据我了解,这样的pvalue说明分布不一样(拒绝H0)。但是从图像上可以看出它绝对应该。

问题

  1. 我是不是误解了 Kolmogorov-Smirnov 的用法,这个测试不适用于 use-case/kind 分布?
  2. 如果第一个可以回答是,我还有什么选择?

编辑

下面是叠加图。从对 Cross Validated 的答案和评论得出结论,我认为 "middle" 中的分歧可能是原因,因为 KS 在那里很敏感。

关键是你为 d2 使用了另一个模型,所以 Kolmogorov-Smirnov-test 预测第二个数据集的分布与 d1 的分布不同,即使它看起来完全一样相同。 尽管这不是概率方法,但您可以考虑使用 np.allclose 来比较两个数据集。

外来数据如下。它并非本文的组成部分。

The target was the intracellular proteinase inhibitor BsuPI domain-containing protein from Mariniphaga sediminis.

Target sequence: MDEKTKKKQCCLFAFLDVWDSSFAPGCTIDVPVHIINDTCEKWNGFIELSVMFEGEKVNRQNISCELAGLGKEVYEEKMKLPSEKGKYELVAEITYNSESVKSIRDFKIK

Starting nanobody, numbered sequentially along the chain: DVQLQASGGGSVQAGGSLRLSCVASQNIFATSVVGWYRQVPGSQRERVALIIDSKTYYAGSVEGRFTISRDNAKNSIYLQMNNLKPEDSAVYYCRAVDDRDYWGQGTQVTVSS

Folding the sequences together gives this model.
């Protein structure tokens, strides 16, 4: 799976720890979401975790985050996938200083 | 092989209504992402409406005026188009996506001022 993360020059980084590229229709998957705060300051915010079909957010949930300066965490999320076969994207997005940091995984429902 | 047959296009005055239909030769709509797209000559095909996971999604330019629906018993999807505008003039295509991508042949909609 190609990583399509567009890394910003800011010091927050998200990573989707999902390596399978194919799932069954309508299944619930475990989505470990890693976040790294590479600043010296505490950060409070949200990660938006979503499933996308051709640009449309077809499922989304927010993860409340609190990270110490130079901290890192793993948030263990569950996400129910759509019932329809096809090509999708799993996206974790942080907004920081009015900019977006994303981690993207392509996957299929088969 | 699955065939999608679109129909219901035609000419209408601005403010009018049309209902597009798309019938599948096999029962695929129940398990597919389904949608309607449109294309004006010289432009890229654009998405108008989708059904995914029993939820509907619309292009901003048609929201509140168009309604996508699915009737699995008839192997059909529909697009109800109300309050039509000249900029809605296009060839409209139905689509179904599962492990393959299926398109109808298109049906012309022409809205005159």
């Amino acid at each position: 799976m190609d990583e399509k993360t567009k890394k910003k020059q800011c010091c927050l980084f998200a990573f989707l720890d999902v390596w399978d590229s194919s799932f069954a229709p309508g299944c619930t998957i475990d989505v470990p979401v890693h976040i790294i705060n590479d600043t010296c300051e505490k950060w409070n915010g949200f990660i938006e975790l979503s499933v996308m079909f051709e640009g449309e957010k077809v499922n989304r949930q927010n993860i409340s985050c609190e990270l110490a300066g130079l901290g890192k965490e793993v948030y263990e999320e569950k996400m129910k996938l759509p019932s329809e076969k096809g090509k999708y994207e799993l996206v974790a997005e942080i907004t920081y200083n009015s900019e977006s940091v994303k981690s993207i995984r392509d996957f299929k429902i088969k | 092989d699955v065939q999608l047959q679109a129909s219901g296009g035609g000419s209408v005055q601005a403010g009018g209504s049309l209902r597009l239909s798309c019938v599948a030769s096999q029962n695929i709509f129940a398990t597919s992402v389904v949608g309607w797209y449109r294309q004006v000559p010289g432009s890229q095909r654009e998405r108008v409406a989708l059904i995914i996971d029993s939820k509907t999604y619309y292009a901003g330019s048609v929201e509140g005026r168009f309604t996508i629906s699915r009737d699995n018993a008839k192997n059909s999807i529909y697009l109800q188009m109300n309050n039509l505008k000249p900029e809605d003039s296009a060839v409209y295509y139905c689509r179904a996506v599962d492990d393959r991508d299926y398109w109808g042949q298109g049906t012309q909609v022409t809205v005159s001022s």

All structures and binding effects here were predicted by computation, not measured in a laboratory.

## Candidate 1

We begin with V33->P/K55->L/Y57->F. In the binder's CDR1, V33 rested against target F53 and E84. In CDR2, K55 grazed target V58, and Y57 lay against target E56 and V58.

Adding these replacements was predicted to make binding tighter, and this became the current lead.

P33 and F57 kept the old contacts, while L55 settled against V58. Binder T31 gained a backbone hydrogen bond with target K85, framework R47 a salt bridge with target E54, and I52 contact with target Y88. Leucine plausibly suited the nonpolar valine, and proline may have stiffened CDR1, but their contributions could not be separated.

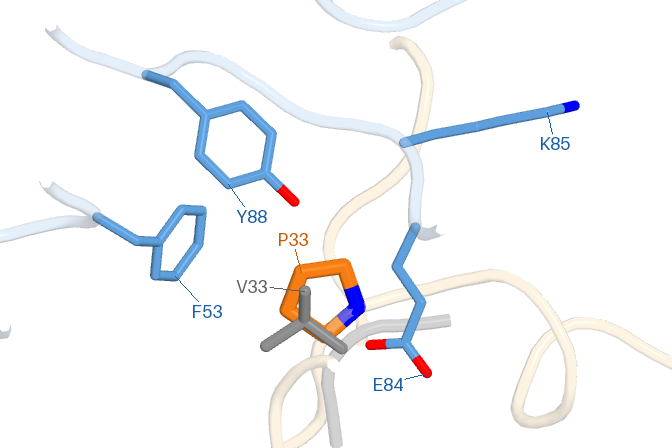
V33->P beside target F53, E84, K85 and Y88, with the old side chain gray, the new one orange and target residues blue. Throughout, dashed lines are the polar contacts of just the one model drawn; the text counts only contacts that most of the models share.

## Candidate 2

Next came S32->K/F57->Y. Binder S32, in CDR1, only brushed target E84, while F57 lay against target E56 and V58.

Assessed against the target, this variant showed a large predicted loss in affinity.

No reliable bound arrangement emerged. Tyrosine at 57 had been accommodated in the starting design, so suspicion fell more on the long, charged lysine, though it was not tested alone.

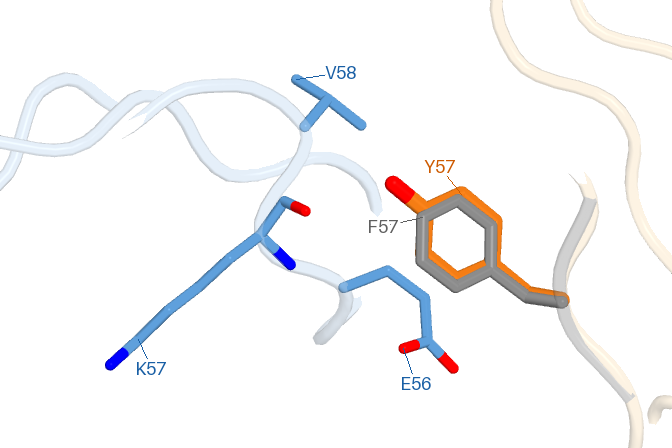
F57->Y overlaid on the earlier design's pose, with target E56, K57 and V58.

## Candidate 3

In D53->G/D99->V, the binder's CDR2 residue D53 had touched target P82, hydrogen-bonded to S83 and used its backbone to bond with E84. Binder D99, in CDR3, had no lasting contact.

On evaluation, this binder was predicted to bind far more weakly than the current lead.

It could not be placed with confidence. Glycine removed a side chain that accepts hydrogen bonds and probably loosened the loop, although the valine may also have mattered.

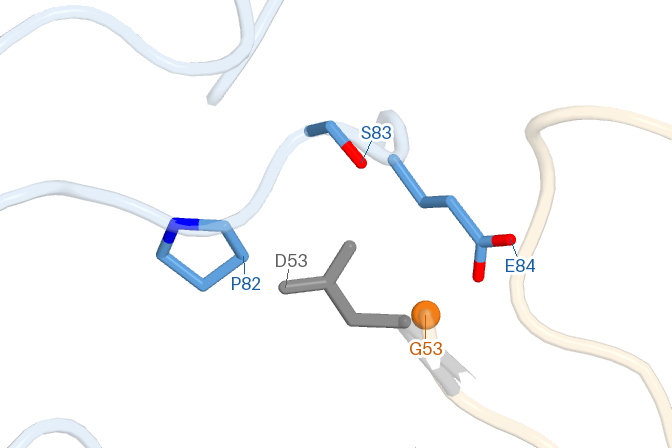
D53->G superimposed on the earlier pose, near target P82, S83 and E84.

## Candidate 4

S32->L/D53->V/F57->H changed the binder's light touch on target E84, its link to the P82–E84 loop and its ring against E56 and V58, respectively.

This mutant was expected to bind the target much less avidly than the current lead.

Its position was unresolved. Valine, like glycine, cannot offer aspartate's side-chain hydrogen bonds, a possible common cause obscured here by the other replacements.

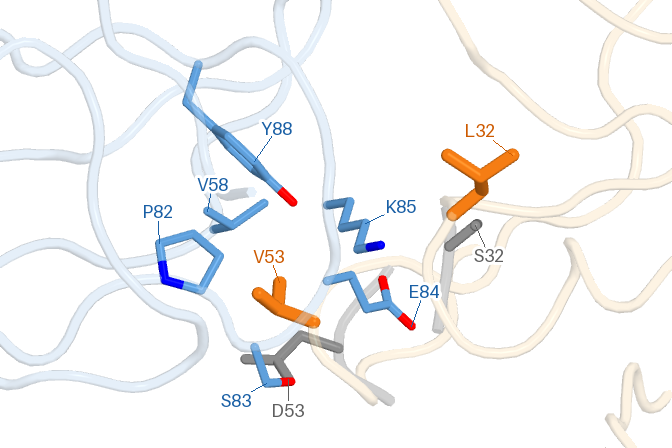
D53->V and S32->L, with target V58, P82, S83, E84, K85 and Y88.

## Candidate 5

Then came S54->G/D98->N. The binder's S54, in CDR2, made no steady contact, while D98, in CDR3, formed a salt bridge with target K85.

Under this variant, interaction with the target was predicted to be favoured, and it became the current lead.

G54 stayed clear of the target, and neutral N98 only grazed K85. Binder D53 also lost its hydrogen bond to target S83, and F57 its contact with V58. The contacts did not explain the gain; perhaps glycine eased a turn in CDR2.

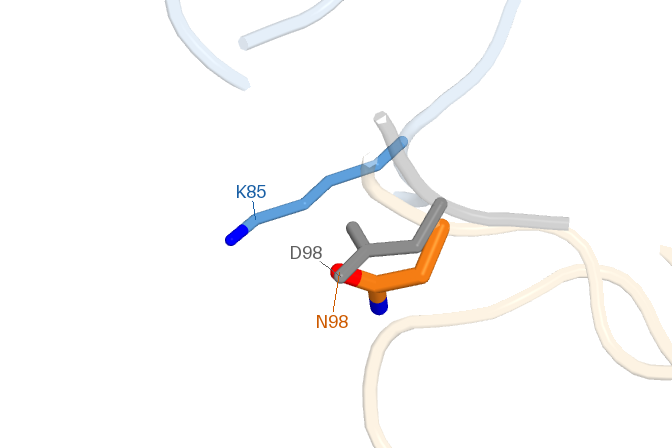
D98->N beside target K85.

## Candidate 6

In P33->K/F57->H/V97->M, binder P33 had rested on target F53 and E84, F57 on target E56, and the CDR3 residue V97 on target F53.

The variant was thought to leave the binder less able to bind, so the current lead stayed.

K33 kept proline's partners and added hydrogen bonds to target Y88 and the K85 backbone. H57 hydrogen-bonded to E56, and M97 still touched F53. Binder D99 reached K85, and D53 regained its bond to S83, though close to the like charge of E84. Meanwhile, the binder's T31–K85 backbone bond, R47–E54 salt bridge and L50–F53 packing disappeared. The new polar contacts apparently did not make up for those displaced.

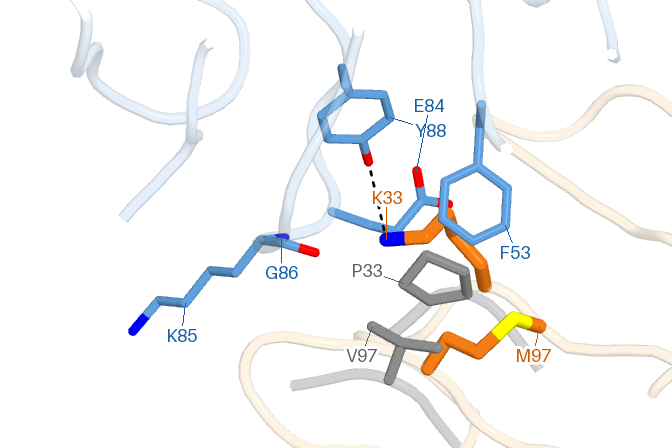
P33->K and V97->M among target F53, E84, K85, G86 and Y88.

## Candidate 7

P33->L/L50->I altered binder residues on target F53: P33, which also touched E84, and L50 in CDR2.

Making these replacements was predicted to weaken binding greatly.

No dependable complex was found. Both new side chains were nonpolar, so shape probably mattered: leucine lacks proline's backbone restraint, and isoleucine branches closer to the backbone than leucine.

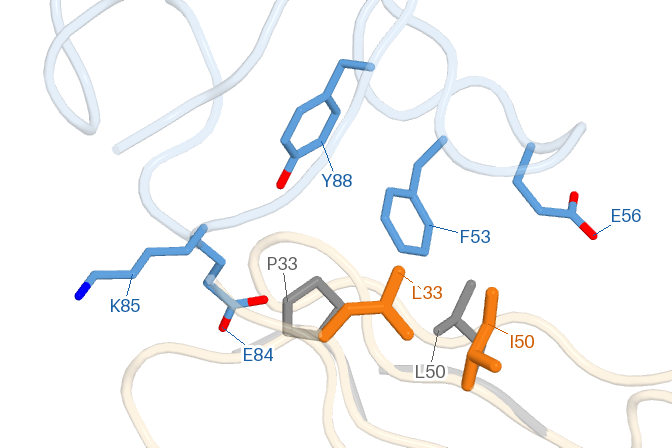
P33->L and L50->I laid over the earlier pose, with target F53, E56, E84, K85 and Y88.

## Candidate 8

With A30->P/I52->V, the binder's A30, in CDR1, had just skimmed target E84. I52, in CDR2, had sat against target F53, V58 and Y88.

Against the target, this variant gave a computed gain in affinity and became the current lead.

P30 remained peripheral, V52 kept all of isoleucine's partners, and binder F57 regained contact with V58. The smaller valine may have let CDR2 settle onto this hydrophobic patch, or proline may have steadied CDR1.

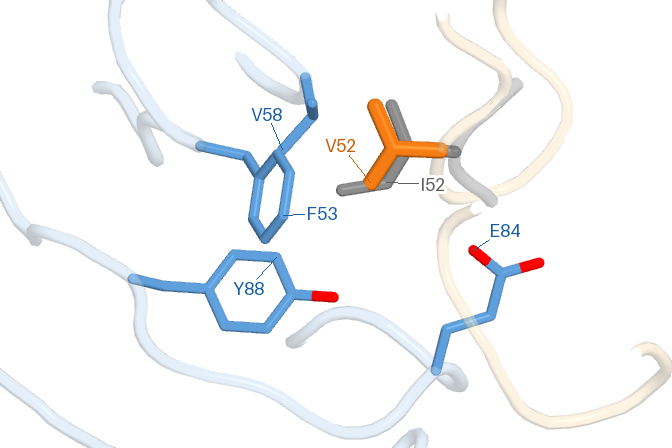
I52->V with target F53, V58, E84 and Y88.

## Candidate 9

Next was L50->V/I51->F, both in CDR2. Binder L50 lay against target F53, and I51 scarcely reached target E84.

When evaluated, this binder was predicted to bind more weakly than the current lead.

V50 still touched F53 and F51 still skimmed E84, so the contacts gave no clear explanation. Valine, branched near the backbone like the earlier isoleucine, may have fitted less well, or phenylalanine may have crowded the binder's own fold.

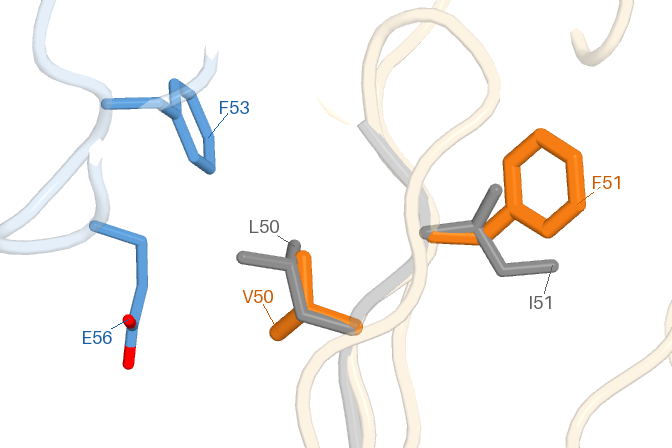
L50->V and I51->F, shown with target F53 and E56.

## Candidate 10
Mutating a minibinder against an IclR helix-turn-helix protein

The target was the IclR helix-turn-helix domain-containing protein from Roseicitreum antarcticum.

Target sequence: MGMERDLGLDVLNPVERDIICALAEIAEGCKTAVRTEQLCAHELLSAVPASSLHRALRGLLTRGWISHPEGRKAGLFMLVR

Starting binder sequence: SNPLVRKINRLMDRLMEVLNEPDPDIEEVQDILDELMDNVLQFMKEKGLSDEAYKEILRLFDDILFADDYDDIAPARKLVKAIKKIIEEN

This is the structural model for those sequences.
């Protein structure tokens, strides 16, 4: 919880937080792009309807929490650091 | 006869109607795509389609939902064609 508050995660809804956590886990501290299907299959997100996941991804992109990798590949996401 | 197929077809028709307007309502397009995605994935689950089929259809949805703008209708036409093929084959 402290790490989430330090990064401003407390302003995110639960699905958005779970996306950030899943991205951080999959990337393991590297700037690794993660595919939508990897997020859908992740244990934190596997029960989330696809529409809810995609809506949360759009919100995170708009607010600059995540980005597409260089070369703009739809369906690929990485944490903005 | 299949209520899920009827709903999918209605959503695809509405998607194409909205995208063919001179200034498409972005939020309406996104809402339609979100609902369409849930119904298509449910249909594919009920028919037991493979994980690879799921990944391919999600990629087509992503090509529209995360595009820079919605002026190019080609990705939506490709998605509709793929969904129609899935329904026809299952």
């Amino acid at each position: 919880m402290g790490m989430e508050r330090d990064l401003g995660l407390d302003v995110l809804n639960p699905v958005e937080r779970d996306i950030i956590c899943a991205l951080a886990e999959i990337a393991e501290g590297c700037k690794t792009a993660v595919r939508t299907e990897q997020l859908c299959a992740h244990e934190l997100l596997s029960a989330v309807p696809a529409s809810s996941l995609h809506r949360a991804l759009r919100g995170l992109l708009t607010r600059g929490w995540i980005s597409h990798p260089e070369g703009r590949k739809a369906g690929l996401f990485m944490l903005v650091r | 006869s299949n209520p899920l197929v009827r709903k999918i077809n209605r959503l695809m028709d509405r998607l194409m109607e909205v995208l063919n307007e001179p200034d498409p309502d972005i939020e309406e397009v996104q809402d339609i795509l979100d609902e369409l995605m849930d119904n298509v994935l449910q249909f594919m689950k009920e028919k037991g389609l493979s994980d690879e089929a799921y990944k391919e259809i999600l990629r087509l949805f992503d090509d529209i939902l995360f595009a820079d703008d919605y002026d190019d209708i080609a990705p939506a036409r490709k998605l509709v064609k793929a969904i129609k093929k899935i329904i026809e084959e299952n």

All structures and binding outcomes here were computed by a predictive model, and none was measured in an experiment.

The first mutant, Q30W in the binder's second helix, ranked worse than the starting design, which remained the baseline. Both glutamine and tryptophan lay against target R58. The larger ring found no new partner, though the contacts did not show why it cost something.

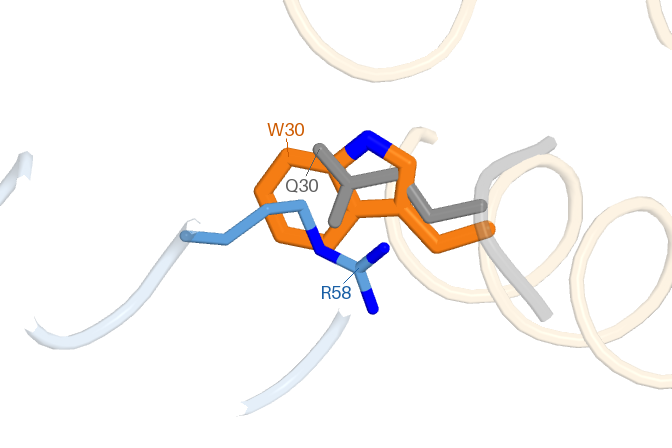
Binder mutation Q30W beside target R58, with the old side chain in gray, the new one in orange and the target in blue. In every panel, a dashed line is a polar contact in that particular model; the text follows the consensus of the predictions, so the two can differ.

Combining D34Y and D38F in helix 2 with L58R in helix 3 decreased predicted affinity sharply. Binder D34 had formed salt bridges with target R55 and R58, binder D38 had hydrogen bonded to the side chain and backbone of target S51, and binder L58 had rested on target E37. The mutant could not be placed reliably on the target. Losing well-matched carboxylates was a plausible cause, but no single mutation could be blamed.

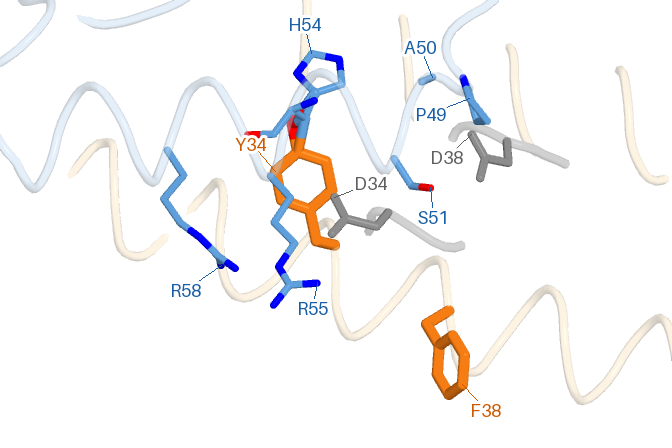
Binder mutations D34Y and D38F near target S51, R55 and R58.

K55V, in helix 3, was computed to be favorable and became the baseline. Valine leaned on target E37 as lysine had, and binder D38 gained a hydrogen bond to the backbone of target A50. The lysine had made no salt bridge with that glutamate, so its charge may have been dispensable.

我还在 Cross Validated 上发布了这个问题,并在那里获得了有用的见解和答案(另请注意对问题的新编辑)。

Kolmogorov-Smirnov (KS) 对中间的偏差非常敏感。从问题中新发布的overlay-picture可以看出,右边有一些偏差。据推测,这就是 KS 拒绝 H0 的原因(= df1df2 的相同分布)。

有关更详细的答案,请参阅 @BruceETs answer on Cross Validated 谁值得为此做出贡献。